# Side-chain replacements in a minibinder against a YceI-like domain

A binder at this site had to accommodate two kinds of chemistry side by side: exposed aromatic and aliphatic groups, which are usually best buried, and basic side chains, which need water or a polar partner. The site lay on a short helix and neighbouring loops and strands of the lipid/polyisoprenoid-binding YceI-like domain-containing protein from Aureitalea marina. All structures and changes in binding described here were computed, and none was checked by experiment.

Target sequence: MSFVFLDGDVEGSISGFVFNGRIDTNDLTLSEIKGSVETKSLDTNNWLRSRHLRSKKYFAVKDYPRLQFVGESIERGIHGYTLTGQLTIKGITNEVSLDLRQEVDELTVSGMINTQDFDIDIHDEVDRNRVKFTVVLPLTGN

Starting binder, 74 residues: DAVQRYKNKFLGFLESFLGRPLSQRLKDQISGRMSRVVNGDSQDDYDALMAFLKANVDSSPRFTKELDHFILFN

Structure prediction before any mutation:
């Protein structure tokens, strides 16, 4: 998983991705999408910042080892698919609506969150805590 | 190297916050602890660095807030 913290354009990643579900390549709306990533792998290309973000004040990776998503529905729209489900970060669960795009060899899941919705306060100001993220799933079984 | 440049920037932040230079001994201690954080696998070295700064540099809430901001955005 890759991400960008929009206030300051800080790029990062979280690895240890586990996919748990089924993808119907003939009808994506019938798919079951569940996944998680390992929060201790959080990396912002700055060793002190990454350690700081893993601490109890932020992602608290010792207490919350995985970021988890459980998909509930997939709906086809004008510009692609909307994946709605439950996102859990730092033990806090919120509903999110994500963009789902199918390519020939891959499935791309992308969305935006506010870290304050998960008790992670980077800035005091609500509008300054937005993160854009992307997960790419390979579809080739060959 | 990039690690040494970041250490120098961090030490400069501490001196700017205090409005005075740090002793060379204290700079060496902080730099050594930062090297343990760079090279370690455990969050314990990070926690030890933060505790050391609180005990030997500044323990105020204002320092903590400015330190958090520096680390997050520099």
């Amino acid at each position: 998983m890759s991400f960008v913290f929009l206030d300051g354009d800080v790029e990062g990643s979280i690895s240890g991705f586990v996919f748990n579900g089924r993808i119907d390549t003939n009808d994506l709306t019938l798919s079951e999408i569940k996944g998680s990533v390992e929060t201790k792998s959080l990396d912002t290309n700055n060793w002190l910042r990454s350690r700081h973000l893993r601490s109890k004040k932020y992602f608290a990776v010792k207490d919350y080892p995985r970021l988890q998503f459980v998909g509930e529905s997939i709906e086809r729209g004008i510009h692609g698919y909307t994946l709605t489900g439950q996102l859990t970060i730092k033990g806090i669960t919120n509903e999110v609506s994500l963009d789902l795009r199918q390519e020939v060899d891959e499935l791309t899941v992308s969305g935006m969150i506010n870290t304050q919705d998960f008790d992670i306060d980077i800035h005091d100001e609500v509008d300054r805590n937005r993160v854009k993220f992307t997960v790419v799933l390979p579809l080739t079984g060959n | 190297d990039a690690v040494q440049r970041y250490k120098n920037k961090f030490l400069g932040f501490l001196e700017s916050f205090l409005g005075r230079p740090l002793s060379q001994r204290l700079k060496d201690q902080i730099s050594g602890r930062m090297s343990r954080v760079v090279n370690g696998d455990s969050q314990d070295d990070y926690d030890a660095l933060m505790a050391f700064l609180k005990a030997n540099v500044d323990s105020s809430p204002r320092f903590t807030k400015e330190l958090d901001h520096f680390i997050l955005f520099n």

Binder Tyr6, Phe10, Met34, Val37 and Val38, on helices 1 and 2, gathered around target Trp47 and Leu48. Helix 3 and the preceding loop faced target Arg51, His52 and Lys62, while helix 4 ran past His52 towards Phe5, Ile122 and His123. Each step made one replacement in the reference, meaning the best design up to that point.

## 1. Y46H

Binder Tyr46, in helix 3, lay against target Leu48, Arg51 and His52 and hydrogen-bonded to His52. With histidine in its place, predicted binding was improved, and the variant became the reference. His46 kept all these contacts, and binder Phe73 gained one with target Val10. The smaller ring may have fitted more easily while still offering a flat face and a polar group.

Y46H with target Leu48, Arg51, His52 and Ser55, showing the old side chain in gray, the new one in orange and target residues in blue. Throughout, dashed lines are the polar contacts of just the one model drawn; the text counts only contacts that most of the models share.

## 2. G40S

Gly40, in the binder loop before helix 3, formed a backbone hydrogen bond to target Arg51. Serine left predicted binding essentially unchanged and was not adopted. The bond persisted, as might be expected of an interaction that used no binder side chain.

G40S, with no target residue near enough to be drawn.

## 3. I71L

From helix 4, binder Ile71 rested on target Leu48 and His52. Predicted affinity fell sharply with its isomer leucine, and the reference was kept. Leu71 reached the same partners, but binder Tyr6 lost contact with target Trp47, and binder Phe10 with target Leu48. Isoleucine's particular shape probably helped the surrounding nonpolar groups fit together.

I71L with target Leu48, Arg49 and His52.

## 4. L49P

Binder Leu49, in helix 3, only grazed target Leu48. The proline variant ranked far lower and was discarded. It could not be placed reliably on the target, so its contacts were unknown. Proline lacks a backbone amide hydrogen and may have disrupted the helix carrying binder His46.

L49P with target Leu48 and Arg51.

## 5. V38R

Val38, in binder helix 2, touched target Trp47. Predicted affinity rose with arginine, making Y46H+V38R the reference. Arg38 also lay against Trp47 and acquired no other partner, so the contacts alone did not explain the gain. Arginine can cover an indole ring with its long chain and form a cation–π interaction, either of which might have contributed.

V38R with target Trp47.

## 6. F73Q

■ PROBLEM TO WORK ON
Exactly as written, copy the lines from the one containing "From helix 4, binder" to the end of the entries, both ends included.

■ WRITTEN RESPONSE
From helix 4, binder Ile71 rested on target Leu48 and His52. Predicted affinity fell sharply with its isomer leucine, and the reference was kept. Leu71 reached the same partners, but binder Tyr6 lost contact with target Trp47, and binder Phe10 with target Leu48. Isoleucine's particular shape probably helped the surrounding nonpolar groups fit together.

I71L with target Leu48, Arg49 and His52.

## 4. L49P

Binder Leu49, in helix 3, only grazed target Leu48. The proline variant ranked far lower and was discarded. It could not be placed reliably on the target, so its contacts were unknown. Proline lacks a backbone amide hydrogen and may have disrupted the helix carrying binder His46.

L49P with target Leu48 and Arg51.

## 5. V38R

Val38, in binder helix 2, touched target Trp47. Predicted affinity rose with arginine, making Y46H+V38R the reference. Arg38 also lay against Trp47 and acquired no other partner, so the contacts alone did not explain the gain. Arginine can cover an indole ring with its long chain and form a cation–π interaction, either of which might have contributed.

V38R with target Trp47.

## 6. F73Q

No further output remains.